To hear some Christians talk, you would think that God had written the world off as a lost cause and the church should keep to itself till the final curtain. There is so much that is wrong in our world. But God hasn't given up, and you are the sign God hasn't. The sign that a claim has been staked is you...the church. God saw to it that there was proof of the resurrection--a proof that brute power and evil would not prevail. There stand Peter and John, blue-collar, uneducated powerless fishermen before the powerful Sanhedrin. They were proof positive that Jesus was raised.

And what about you...are you claiming your power? Halford Luccock put it like this, "Has there been anything in our lives concerning which people ask in wonder, how do they do it?"

Do you know that you are proof of the resurrection? Has anyone asked you, "By what power and in whose name do you do these things?"

Power is what Jesus promised his disciples. Power was the gift of the Holy Spirit. In the prologue to John's gospel we read, "But to all who received him, who believed in his name, he gave power to become the children of God." Paul testified to the reality of the resurrection when he said, "I can do all things through Christ who strengthens me."

In East Berlin there is a Cathedral that is within sight of where the Berlin Wall stood. A small group began a weekly meeting to pray for the breaking down of the wall and for freedom in their country. What started as a handful grew to hundreds who gathered every Monday to pray. The government learned of the meetings, it became very concerned about the people's desire for change. Remember...truth makes its own enemies.
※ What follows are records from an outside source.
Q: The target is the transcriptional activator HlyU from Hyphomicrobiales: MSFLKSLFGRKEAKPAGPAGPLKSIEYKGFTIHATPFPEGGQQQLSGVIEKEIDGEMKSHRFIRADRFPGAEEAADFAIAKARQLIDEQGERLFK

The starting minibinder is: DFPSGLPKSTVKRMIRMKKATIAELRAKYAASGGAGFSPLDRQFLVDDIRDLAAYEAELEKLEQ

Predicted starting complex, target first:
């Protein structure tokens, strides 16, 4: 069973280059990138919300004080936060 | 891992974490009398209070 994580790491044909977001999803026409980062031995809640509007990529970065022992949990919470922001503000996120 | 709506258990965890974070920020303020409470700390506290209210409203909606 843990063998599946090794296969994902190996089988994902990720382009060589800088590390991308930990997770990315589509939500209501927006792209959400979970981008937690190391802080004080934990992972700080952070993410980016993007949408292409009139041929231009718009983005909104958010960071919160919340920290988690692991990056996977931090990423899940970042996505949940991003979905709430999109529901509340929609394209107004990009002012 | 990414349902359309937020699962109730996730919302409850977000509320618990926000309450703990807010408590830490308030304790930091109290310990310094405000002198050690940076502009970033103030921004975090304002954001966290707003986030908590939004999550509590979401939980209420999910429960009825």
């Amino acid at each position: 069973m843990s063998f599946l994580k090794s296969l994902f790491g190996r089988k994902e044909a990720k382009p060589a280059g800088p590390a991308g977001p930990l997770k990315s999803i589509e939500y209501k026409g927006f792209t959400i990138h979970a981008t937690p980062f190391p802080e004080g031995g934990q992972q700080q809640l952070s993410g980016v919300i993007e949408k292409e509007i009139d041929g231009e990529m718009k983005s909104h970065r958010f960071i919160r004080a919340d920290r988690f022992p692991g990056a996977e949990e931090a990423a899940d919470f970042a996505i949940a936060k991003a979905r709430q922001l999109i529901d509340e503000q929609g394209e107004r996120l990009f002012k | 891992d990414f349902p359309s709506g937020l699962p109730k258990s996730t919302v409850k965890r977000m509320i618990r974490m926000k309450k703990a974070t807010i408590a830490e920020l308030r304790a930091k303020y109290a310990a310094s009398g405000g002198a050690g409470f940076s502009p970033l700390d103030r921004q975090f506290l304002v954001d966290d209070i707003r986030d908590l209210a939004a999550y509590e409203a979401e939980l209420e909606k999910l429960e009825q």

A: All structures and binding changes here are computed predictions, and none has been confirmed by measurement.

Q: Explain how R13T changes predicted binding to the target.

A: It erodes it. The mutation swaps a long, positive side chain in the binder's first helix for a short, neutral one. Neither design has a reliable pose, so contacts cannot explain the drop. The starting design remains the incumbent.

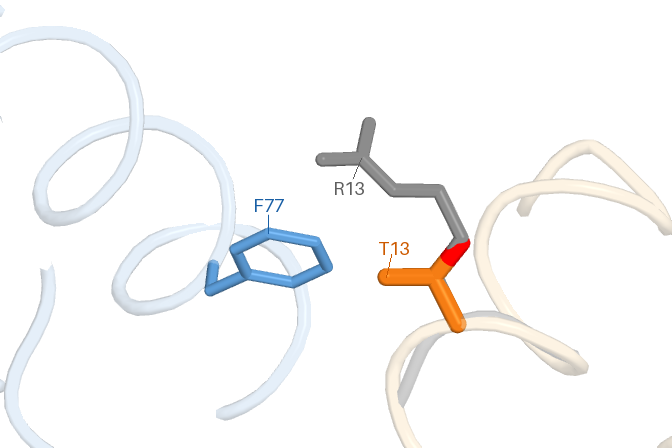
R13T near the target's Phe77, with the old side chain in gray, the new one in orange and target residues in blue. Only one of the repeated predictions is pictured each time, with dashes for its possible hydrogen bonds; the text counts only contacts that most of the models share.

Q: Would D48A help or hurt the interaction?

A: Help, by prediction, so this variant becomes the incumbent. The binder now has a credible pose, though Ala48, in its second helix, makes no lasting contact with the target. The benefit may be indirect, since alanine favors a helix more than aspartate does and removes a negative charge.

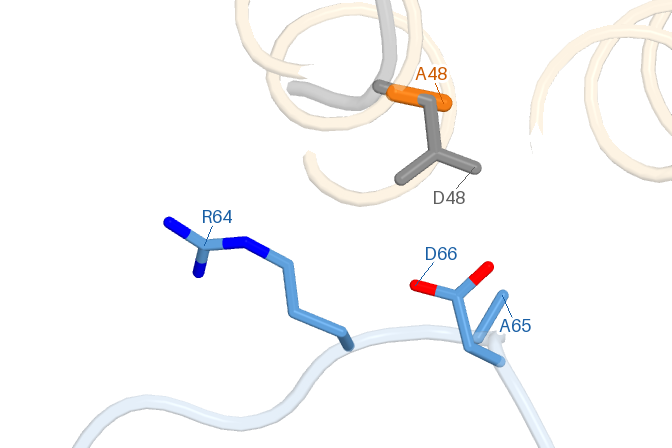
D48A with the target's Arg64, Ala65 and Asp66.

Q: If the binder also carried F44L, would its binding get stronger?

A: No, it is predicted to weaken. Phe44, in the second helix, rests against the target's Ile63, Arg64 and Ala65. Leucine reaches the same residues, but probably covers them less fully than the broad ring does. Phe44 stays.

One Monday night the government sent two hundred officials in a show of strength. Outside the Cathedral there were armed guards...just in case. When word spread about the government officials, several thousand came to the prayer meeting and stood in silent witness as a sign of their trust in God's ability not just to break down the wall dividing the city, but the walls separating people. Seven weeks prior to the dismantling of the wall, the prayer group dismissed with thousands of people walking in silence around the inside perimeter. The week following they marched again and sang. Week after week. Not with the power of position but with the power of their person and trust in God. And after the seventh walk, it happened. Television cameras captured the incredible sight of the wall coming down piece by piece section by section. Who would have thought that it happened this way?

It's easy to be discouraged, what with all the impersonal, faceless forces which peck away at what is good and right. And when you do, remember what happened on Easter. As we work through important decisions in the discernment process concerning the direction of the church's ministry, remember that something decisive happened on Easter morn.

Times of change are always challenging. It's easy to give in. I've looked at some of the comments from the cottage meetings, and I saw the word "can't" too often. Do you believe in the resurrection? You don't use resurrection and "can't" in the same sentence. We can do all things through Jesus Christ who strengthens us.

God did something decisive on Easter. God promised to never let us go. God promised us we would never be without a presence. You're not as limited as you think.